Your assignment :: Your answer should hold all lines of the entries that include the word "loop".

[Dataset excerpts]
BEGIN

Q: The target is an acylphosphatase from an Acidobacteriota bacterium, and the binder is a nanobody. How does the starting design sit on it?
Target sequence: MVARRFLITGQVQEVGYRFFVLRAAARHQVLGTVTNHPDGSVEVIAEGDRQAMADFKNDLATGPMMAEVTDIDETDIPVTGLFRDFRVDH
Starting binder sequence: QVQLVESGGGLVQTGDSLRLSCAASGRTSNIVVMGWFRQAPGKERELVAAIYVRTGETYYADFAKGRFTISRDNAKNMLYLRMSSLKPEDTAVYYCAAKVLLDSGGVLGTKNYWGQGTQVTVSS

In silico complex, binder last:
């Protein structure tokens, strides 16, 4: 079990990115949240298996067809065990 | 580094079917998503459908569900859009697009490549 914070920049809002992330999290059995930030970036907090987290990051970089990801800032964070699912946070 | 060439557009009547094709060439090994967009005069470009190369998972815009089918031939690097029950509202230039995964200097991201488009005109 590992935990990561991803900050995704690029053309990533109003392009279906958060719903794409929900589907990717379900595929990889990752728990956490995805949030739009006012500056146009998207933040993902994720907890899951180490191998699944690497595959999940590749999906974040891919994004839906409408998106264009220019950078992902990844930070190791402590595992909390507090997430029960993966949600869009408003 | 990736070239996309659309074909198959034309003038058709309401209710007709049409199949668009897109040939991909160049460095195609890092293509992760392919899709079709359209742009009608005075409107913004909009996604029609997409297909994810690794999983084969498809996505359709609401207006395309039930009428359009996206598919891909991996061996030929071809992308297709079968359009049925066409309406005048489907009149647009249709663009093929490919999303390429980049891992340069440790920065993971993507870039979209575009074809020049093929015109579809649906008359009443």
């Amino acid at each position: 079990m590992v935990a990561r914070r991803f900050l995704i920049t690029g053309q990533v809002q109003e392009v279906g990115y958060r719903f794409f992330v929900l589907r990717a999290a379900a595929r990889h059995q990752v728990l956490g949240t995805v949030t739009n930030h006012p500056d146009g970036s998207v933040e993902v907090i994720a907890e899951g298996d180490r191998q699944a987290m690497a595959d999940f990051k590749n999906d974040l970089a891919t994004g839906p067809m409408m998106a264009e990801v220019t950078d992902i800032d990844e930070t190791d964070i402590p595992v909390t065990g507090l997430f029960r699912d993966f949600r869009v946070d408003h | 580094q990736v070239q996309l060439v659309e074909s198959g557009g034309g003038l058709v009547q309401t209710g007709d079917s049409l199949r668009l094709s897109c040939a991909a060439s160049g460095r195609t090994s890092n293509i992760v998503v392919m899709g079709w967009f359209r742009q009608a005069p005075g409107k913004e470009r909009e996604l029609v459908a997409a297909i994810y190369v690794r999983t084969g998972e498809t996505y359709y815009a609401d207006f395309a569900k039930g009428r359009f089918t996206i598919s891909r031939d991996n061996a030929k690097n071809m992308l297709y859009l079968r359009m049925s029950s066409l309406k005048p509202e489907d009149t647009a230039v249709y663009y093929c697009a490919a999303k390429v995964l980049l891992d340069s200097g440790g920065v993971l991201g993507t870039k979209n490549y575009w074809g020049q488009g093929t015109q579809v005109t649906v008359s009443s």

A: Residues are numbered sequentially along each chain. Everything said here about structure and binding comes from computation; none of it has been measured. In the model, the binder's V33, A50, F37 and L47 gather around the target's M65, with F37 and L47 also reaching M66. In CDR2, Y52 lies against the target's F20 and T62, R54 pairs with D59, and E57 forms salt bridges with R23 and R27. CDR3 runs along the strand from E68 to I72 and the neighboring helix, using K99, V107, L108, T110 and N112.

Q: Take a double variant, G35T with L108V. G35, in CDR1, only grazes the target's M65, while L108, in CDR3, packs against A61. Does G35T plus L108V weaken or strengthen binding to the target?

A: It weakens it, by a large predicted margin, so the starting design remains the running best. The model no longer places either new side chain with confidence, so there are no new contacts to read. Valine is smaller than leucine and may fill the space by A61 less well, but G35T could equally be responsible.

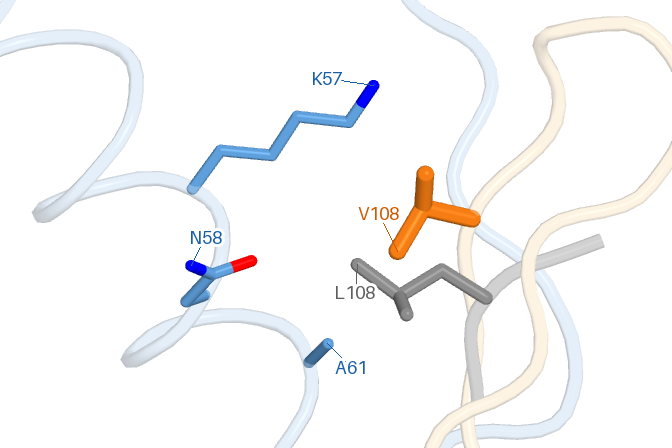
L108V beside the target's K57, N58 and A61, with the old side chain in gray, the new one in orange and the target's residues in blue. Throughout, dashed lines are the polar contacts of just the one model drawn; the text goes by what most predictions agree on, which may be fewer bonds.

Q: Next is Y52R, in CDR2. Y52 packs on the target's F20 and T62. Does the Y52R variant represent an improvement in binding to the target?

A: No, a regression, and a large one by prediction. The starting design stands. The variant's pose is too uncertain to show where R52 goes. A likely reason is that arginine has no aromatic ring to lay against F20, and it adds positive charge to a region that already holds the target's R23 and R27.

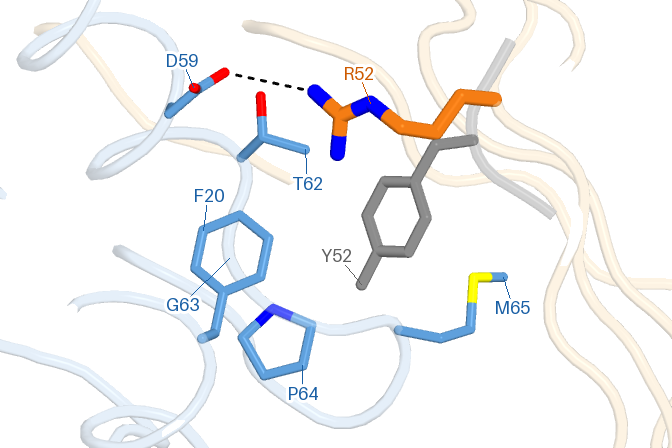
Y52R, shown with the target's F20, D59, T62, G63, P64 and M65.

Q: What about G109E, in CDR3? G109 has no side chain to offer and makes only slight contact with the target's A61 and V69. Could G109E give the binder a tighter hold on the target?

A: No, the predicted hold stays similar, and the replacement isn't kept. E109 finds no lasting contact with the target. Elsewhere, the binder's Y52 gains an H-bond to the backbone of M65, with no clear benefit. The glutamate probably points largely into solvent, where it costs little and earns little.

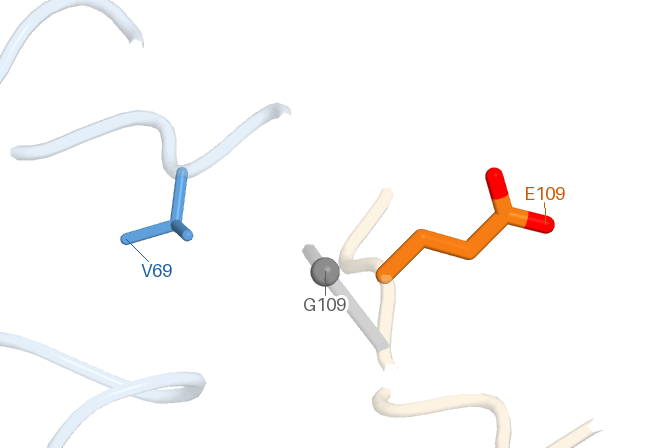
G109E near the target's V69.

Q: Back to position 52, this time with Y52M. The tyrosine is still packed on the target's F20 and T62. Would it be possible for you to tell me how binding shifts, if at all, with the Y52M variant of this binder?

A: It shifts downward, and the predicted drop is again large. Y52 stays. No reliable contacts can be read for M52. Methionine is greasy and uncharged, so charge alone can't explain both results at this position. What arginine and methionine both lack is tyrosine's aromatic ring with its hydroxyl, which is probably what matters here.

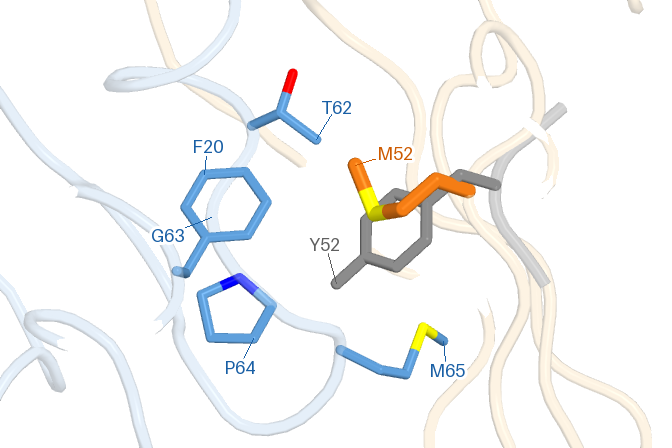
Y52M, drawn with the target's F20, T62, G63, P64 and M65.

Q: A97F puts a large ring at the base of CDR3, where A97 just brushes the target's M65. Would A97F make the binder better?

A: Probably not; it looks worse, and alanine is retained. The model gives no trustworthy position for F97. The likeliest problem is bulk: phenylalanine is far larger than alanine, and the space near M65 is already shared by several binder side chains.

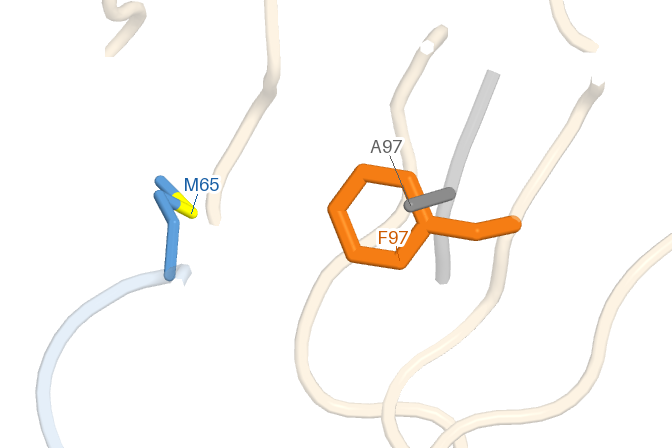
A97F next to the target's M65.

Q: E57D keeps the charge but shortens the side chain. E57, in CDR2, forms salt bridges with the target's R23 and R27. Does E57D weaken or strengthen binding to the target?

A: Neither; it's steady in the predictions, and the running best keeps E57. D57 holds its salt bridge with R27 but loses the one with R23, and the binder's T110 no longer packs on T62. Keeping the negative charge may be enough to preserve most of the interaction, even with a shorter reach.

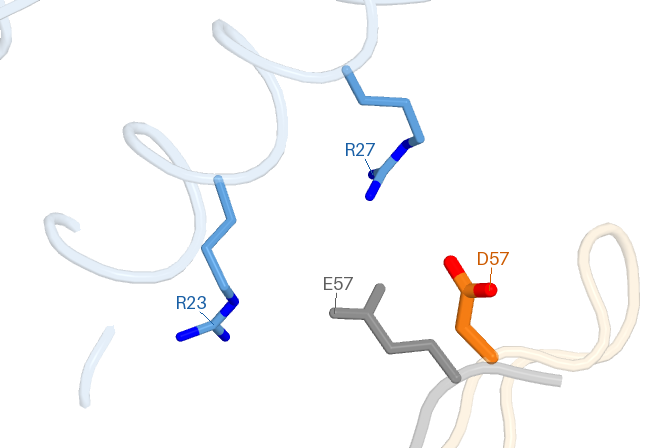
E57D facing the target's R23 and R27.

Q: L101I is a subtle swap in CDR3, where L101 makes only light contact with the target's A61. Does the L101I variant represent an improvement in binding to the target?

END
BEGIN

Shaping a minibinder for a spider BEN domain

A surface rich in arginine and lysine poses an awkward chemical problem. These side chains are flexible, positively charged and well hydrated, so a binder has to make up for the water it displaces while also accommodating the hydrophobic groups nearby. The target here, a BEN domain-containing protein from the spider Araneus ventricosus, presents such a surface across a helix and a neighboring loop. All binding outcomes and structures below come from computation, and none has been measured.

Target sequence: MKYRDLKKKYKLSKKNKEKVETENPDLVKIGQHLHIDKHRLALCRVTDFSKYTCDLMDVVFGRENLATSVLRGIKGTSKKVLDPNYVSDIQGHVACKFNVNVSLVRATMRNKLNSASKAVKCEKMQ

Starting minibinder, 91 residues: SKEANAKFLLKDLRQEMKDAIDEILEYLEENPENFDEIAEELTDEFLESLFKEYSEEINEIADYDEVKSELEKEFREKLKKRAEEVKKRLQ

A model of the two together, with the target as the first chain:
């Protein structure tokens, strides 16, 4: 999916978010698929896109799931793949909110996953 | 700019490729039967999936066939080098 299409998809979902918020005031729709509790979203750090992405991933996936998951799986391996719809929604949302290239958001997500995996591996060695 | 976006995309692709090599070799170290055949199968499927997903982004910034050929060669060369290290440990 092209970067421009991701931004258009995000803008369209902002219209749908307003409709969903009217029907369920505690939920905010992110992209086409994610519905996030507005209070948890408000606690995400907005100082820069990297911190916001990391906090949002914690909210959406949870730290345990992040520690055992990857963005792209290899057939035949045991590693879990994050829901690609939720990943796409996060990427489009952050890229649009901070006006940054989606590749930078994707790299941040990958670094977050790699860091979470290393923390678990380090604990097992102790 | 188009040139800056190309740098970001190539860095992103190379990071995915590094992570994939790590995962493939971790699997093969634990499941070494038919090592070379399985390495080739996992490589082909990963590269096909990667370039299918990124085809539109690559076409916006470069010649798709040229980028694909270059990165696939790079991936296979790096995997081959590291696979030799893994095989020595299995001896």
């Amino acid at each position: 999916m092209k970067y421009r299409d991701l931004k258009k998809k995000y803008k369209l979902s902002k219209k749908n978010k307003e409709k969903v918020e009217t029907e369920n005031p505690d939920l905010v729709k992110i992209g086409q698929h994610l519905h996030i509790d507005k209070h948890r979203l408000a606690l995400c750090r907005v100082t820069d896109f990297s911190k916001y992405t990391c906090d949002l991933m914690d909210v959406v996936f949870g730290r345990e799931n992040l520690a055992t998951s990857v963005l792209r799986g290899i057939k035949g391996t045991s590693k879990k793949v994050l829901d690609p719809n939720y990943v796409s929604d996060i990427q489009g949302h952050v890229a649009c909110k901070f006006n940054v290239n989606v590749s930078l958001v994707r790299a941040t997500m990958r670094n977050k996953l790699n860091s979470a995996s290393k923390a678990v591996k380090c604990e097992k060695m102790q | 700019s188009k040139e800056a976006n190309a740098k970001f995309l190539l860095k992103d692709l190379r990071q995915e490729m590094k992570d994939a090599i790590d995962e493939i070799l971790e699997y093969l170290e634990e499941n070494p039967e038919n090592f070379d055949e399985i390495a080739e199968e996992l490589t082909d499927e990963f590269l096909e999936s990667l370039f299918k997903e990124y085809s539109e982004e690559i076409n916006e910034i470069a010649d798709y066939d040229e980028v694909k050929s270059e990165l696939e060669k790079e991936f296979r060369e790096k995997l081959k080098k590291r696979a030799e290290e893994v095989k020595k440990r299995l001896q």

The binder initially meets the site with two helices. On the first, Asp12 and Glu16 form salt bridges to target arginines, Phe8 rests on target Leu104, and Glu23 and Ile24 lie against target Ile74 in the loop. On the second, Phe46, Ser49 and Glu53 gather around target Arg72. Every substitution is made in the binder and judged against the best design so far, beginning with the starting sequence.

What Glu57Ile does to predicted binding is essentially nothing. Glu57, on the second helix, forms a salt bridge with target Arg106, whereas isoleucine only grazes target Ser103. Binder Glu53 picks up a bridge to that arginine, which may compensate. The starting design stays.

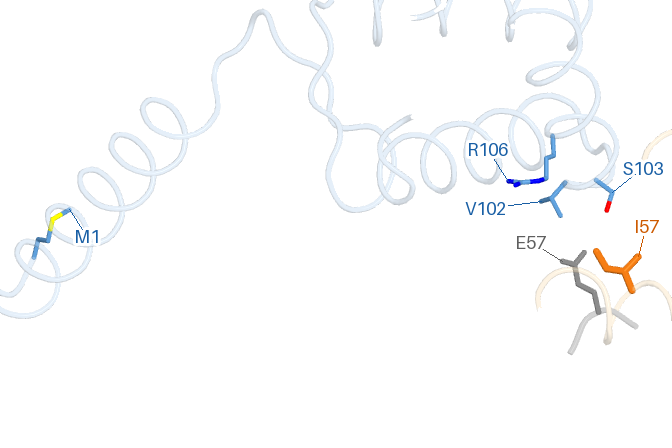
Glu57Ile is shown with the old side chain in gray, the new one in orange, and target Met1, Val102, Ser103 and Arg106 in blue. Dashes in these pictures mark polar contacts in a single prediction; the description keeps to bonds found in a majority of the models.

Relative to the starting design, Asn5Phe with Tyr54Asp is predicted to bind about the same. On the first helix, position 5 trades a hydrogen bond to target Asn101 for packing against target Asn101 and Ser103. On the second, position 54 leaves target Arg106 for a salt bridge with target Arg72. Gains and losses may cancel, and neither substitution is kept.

END
BEGIN

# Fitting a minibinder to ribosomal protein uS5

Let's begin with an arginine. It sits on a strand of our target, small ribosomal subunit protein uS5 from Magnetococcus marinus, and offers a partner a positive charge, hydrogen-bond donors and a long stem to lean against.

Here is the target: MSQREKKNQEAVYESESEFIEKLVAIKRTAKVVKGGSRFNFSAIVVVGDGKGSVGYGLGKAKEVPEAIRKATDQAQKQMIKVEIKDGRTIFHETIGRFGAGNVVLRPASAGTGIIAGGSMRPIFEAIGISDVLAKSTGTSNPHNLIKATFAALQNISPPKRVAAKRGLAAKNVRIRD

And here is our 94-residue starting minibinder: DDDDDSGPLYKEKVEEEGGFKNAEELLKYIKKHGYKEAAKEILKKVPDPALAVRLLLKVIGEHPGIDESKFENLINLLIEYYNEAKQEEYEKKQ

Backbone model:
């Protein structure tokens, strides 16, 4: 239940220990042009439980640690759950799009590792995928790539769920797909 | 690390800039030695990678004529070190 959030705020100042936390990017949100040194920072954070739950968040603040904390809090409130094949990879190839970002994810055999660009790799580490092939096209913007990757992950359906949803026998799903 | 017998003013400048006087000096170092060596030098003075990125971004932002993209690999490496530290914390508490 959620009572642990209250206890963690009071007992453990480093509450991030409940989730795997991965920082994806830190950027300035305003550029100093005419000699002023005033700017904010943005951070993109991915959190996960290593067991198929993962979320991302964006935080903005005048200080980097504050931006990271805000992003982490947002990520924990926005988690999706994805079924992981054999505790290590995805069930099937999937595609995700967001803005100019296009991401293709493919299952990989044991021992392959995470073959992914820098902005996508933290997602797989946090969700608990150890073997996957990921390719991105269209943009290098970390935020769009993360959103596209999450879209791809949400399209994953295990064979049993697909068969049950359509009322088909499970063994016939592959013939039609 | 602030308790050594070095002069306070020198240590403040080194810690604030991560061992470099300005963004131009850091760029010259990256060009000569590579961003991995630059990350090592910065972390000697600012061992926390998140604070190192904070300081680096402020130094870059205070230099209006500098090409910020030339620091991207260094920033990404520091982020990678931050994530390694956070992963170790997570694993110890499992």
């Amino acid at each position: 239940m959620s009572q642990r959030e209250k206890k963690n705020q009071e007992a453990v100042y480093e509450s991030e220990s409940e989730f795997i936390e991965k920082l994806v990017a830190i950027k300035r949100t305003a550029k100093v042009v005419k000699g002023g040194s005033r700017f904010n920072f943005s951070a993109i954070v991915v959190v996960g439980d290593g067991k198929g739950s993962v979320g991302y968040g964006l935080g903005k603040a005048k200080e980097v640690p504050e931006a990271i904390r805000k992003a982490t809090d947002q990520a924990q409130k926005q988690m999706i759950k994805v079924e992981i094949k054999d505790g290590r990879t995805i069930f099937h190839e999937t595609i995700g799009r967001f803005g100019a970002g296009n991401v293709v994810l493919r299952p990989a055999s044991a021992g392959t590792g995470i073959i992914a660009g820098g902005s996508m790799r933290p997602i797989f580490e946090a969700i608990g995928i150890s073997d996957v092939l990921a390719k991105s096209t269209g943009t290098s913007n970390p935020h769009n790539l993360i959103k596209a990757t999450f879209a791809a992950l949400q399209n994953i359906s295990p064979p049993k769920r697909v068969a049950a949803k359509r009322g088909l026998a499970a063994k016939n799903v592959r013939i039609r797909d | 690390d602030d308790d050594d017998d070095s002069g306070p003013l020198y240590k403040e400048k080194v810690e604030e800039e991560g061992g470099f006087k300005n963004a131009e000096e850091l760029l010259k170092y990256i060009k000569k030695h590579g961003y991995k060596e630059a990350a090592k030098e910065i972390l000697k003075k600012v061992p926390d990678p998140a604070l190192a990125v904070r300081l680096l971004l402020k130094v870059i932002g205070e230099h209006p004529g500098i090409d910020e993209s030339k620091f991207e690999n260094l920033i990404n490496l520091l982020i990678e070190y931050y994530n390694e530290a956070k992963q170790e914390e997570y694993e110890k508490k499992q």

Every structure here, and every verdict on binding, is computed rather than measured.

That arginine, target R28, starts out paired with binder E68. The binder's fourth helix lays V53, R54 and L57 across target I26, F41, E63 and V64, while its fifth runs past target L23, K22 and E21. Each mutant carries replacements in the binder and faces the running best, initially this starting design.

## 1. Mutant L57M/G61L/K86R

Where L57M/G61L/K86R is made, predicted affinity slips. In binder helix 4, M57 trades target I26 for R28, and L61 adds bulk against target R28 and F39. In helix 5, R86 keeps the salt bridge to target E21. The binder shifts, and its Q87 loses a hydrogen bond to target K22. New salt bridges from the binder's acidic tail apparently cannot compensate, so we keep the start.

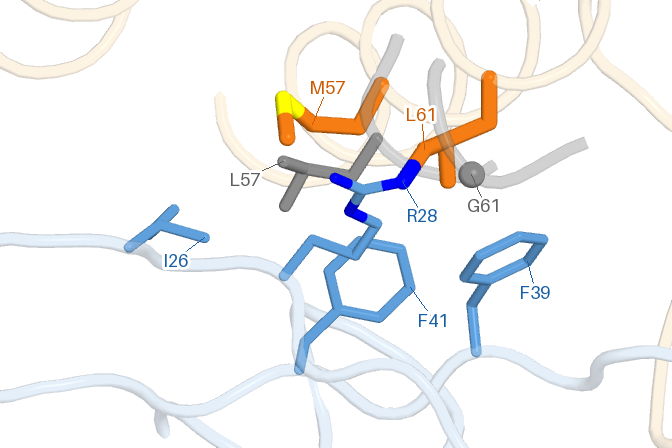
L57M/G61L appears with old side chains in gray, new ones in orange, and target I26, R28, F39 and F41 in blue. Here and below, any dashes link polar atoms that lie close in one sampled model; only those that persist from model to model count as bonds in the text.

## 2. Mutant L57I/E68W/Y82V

END

Answer box ::
A surface rich in arginine and lysine poses an awkward chemical problem. These side chains are flexible, positively charged and well hydrated, so a binder has to make up for the water it displaces while also accommodating the hydrophobic groups nearby. The target here, a BEN domain-containing protein from the spider Araneus ventricosus, presents such a surface across a helix and a neighboring loop. All binding outcomes and structures below come from computation, and none has been measured.
The binder initially meets the site with two helices. On the first, Asp12 and Glu16 form salt bridges to target arginines, Phe8 rests on target Leu104, and Glu23 and Ile24 lie against target Ile74 in the loop. On the second, Phe46, Ser49 and Glu53 gather around target Arg72. Every substitution is made in the binder and judged against the best design so far, beginning with the starting sequence.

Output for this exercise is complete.